- _Action item_
Pull every "along" line out of the data below.

Top of Provided information

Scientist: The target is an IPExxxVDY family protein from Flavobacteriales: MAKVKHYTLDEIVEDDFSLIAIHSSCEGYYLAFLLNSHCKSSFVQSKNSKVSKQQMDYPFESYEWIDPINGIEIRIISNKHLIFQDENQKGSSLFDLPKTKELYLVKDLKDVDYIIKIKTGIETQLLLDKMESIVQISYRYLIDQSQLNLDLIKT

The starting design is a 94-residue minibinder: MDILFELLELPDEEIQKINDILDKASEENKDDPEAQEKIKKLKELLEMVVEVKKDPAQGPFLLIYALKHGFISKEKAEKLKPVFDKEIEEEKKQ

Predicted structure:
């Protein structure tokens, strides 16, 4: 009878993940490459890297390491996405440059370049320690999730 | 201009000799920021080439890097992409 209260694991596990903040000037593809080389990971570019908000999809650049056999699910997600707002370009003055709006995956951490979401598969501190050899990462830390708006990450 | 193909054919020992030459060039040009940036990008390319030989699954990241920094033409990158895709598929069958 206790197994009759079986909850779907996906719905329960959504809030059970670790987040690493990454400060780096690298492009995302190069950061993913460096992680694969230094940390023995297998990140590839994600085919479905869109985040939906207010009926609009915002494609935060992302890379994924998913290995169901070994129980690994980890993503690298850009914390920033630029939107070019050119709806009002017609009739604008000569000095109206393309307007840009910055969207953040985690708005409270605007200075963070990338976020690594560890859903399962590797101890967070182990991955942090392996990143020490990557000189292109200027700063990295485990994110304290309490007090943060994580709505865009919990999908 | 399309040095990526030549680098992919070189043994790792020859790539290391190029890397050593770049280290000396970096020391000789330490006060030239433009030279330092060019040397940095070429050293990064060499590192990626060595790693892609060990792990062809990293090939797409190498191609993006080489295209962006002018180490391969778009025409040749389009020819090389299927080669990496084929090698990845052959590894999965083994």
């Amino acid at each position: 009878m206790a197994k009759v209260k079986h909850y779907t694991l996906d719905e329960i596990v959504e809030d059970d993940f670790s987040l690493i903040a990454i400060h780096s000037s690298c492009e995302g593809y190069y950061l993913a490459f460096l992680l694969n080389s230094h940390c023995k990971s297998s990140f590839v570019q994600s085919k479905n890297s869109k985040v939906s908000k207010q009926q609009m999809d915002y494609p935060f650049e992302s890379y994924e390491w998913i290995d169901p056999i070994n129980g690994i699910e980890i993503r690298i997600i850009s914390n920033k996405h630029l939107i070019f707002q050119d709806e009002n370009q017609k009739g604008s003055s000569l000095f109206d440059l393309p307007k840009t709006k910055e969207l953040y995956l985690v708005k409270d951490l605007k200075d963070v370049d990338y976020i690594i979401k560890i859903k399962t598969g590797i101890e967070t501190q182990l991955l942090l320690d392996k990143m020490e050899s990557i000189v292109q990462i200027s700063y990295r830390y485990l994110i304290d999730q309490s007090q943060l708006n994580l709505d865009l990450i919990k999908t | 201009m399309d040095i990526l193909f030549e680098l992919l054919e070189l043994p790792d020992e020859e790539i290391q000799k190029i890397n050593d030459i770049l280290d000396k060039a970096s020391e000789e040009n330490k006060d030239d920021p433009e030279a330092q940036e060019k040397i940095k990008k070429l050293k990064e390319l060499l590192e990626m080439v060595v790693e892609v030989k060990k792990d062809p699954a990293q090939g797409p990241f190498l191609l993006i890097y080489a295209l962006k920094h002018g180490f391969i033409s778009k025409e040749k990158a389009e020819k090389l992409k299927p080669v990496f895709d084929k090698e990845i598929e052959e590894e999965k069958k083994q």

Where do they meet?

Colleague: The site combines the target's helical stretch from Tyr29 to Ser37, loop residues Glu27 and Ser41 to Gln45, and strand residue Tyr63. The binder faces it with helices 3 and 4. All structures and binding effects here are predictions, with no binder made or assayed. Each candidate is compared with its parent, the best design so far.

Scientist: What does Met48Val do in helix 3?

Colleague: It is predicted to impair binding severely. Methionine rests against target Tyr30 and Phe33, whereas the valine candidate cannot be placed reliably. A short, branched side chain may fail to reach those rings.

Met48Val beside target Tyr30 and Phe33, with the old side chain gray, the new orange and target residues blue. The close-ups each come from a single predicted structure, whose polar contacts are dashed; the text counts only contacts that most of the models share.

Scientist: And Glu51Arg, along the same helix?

Bottom of Provided information
Top of Provided information

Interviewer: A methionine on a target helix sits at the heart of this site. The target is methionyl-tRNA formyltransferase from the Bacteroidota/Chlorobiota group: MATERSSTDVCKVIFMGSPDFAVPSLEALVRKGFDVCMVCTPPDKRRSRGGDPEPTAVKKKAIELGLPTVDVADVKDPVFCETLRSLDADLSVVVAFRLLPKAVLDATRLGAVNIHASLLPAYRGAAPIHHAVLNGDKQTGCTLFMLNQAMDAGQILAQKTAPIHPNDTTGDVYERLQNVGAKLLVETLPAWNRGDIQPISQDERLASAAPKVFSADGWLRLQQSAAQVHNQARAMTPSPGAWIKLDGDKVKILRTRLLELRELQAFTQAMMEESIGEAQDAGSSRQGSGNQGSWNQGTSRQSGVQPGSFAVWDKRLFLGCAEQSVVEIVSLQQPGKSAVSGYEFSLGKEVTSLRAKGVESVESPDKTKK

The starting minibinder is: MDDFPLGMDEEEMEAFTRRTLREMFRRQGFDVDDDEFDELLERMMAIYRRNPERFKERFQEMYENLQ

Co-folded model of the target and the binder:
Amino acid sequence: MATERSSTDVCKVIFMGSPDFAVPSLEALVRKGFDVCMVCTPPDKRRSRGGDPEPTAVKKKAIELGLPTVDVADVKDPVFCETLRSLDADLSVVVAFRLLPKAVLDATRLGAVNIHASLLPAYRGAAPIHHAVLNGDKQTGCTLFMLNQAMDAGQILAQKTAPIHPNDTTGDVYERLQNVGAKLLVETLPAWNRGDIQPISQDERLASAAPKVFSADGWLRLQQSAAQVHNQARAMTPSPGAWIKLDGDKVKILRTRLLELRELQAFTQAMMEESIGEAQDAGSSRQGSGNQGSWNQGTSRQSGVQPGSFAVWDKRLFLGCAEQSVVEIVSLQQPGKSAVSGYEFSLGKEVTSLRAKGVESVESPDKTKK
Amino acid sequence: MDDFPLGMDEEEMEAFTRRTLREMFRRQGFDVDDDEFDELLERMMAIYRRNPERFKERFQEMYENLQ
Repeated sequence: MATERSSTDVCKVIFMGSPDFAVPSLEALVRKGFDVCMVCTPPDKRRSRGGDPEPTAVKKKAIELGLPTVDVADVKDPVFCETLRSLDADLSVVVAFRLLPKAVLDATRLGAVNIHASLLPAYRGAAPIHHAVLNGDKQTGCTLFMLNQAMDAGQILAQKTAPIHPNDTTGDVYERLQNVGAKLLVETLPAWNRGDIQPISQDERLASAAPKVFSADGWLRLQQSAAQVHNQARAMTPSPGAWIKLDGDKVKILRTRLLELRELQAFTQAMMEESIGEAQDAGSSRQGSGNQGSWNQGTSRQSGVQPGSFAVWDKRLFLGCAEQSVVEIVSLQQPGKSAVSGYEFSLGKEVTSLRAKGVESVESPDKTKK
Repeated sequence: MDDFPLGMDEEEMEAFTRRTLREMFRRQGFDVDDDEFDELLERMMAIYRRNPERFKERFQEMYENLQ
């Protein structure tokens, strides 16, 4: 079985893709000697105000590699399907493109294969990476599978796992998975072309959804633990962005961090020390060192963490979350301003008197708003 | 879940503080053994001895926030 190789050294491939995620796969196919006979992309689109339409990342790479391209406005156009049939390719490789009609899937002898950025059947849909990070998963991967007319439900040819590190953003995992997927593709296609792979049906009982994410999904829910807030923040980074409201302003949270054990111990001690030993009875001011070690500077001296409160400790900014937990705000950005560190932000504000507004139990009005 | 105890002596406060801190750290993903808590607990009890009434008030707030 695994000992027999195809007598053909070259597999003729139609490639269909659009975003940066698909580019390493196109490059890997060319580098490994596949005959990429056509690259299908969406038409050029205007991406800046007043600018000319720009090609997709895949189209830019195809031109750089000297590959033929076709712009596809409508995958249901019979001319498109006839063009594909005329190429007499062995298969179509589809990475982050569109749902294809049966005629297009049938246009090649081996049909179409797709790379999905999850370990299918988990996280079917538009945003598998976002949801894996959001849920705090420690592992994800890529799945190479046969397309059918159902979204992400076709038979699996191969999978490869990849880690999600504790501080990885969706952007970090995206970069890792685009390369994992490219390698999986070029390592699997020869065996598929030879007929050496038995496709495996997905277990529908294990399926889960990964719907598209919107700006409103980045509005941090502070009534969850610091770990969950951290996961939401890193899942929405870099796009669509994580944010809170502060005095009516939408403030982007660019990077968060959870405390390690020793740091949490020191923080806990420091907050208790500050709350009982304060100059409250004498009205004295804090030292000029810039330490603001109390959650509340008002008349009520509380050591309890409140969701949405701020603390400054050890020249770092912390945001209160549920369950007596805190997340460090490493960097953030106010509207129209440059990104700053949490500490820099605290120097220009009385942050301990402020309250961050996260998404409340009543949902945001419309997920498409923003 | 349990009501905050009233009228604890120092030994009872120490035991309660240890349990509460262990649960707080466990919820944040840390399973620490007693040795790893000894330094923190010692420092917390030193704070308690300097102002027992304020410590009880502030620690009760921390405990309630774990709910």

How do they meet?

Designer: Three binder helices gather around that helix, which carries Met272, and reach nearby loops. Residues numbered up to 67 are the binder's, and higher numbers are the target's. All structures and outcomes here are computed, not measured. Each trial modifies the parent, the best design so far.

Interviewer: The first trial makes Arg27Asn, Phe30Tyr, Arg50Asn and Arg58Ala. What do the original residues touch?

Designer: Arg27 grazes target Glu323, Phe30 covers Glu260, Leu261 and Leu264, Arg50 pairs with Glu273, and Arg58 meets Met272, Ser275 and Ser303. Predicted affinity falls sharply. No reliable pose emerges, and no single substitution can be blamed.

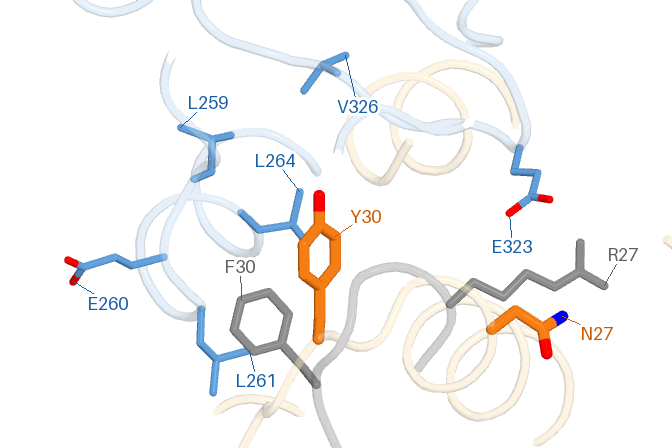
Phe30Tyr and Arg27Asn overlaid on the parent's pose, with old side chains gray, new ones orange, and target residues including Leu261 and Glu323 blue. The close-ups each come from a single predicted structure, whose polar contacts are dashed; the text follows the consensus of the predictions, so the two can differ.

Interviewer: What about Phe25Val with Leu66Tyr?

Bottom of Provided information
Top of Provided information

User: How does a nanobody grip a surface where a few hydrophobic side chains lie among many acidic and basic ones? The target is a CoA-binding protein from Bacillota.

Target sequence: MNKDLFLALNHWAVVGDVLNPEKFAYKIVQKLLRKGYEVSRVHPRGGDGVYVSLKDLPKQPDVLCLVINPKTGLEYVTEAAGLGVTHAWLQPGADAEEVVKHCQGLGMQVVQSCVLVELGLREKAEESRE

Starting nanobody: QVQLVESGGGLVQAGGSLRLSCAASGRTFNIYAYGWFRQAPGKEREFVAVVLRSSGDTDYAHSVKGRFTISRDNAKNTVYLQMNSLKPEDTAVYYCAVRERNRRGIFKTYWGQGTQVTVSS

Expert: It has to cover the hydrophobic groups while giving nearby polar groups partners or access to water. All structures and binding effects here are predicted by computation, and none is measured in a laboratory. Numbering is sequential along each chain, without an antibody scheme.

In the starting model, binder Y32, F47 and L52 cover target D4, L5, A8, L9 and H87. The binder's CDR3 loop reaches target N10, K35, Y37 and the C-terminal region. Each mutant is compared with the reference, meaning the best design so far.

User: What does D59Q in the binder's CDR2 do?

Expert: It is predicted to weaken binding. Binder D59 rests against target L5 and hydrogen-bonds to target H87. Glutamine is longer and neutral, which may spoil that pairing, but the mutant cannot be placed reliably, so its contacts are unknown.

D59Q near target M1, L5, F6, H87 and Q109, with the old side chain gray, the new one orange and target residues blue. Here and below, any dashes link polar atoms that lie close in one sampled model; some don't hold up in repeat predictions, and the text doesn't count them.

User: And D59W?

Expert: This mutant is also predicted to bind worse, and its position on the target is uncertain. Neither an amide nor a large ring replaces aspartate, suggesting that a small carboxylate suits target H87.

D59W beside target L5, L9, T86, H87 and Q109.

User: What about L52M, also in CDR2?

Bottom of Provided information

- _Result of the task_
Scientist: And Glu51Arg, along the same helix?
Expert: It has to cover the hydrophobic groups while giving nearby polar groups partners or access to water. All structures and binding effects here are predicted by computation, and none is measured in a laboratory. Numbering is sequential along each chain, without an antibody scheme.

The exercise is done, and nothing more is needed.